**THE PROBLEM**
All entries below must be output word for word, and the pictures left behind.

**PROVIDED DATA**
>>
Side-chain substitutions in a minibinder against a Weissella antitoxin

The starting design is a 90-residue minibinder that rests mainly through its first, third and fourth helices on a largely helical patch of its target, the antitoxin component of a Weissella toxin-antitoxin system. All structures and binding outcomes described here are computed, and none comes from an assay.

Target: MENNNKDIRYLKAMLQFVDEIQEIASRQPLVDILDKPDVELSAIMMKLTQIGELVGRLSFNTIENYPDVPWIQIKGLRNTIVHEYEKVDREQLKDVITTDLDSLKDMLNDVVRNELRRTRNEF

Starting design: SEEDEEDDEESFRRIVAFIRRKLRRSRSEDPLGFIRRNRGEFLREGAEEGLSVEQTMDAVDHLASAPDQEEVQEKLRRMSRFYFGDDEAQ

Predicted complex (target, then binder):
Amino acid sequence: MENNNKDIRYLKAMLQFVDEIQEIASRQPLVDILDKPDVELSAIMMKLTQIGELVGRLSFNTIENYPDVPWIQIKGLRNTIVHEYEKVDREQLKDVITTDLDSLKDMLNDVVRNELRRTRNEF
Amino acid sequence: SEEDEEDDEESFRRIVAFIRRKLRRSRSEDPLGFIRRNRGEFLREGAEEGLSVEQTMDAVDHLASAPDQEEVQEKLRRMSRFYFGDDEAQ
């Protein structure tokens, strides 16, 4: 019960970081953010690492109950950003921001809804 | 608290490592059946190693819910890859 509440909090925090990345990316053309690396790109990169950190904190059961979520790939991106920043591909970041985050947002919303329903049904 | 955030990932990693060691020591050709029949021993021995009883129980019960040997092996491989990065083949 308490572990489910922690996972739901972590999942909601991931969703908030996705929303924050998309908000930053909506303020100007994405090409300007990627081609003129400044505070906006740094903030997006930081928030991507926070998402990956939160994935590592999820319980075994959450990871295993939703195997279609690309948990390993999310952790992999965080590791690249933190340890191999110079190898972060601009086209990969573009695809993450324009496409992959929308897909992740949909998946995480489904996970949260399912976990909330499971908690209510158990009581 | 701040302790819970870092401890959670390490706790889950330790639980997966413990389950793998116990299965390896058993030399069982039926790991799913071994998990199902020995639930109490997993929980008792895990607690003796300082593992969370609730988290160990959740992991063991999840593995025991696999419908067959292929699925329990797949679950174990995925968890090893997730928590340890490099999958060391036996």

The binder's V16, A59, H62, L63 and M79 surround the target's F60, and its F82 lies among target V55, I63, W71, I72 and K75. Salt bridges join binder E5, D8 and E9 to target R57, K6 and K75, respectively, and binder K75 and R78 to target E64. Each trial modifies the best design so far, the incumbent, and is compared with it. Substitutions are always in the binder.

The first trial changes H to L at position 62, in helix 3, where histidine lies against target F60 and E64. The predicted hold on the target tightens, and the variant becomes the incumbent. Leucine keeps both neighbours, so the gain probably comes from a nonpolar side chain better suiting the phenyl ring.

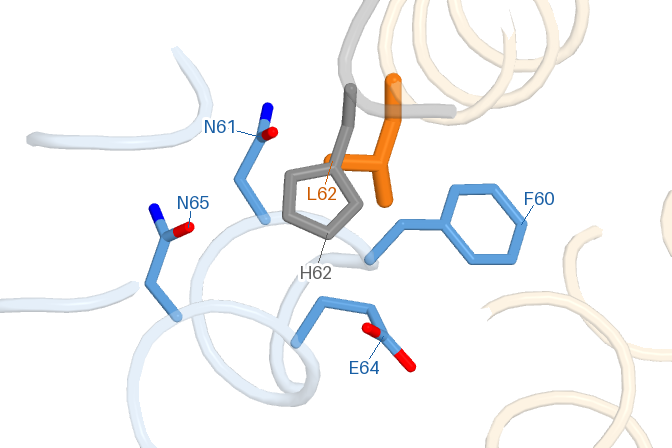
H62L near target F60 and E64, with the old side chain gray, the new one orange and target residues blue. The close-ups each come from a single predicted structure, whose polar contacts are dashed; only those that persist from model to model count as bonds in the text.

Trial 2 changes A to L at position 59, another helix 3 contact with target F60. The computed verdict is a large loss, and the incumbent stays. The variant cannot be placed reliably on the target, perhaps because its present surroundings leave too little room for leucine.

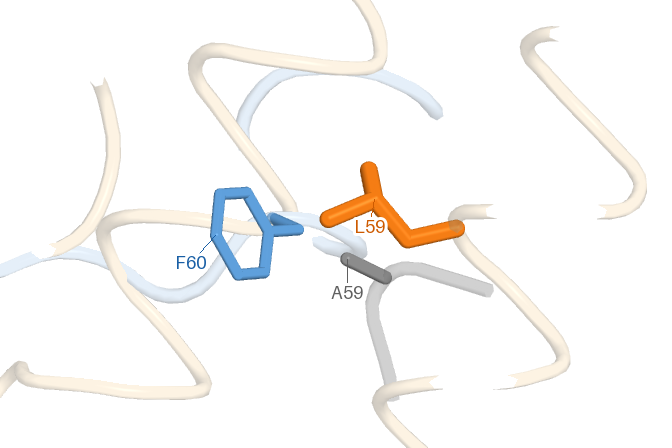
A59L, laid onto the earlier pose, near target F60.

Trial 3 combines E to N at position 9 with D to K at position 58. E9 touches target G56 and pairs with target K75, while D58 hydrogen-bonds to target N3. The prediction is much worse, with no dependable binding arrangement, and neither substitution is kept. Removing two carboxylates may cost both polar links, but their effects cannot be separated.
<<
**SOLUTION TO THE PROBLEM**
Side-chain substitutions in a minibinder against a Weissella antitoxin

The starting design is a 90-residue minibinder that rests mainly through its first, third and fourth helices on a largely helical patch of its target, the antitoxin component of a Weissella toxin-antitoxin system. All structures and binding outcomes described here are computed, and none comes from an assay.

Target: MENNNKDIRYLKAMLQFVDEIQEIASRQPLVDILDKPDVELSAIMMKLTQIGELVGRLSFNTIENYPDVPWIQIKGLRNTIVHEYEKVDREQLKDVITTDLDSLKDMLNDVVRNELRRTRNEF

Starting design: SEEDEEDDEESFRRIVAFIRRKLRRSRSEDPLGFIRRNRGEFLREGAEEGLSVEQTMDAVDHLASAPDQEEVQEKLRRMSRFYFGDDEAQ

Predicted complex (target, then binder):
Amino acid sequence: MENNNKDIRYLKAMLQFVDEIQEIASRQPLVDILDKPDVELSAIMMKLTQIGELVGRLSFNTIENYPDVPWIQIKGLRNTIVHEYEKVDREQLKDVITTDLDSLKDMLNDVVRNELRRTRNEF
Amino acid sequence: SEEDEEDDEESFRRIVAFIRRKLRRSRSEDPLGFIRRNRGEFLREGAEEGLSVEQTMDAVDHLASAPDQEEVQEKLRRMSRFYFGDDEAQ
């Protein structure tokens, strides 16, 4: 019960970081953010690492109950950003921001809804 | 608290490592059946190693819910890859 509440909090925090990345990316053309690396790109990169950190904190059961979520790939991106920043591909970041985050947002919303329903049904 | 955030990932990693060691020591050709029949021993021995009883129980019960040997092996491989990065083949 308490572990489910922690996972739901972590999942909601991931969703908030996705929303924050998309908000930053909506303020100007994405090409300007990627081609003129400044505070906006740094903030997006930081928030991507926070998402990956939160994935590592999820319980075994959450990871295993939703195997279609690309948990390993999310952790992999965080590791690249933190340890191999110079190898972060601009086209990969573009695809993450324009496409992959929308897909992740949909998946995480489904996970949260399912976990909330499971908690209510158990009581 | 701040302790819970870092401890959670390490706790889950330790639980997966413990389950793998116990299965390896058993030399069982039926790991799913071994998990199902020995639930109490997993929980008792895990607690003796300082593992969370609730988290160990959740992991063991999840593995025991696999419908067959292929699925329990797949679950174990995925968890090893997730928590340890490099999958060391036996």

The binder's V16, A59, H62, L63 and M79 surround the target's F60, and its F82 lies among target V55, I63, W71, I72 and K75. Salt bridges join binder E5, D8 and E9 to target R57, K6 and K75, respectively, and binder K75 and R78 to target E64. Each trial modifies the best design so far, the incumbent, and is compared with it. Substitutions are always in the binder.

The first trial changes H to L at position 62, in helix 3, where histidine lies against target F60 and E64. The predicted hold on the target tightens, and the variant becomes the incumbent. Leucine keeps both neighbours, so the gain probably comes from a nonpolar side chain better suiting the phenyl ring.

H62L near target F60 and E64, with the old side chain gray, the new one orange and target residues blue. The close-ups each come from a single predicted structure, whose polar contacts are dashed; only those that persist from model to model count as bonds in the text.

Trial 2 changes A to L at position 59, another helix 3 contact with target F60. The computed verdict is a large loss, and the incumbent stays. The variant cannot be placed reliably on the target, perhaps because its present surroundings leave too little room for leucine.

A59L, laid onto the earlier pose, near target F60.

Trial 3 combines E to N at position 9 with D to K at position 58. E9 touches target G56 and pairs with target K75, while D58 hydrogen-bonds to target N3. The prediction is much worse, with no dependable binding arrangement, and neither substitution is kept. Removing two carboxylates may cost both polar links, but their effects cannot be separated.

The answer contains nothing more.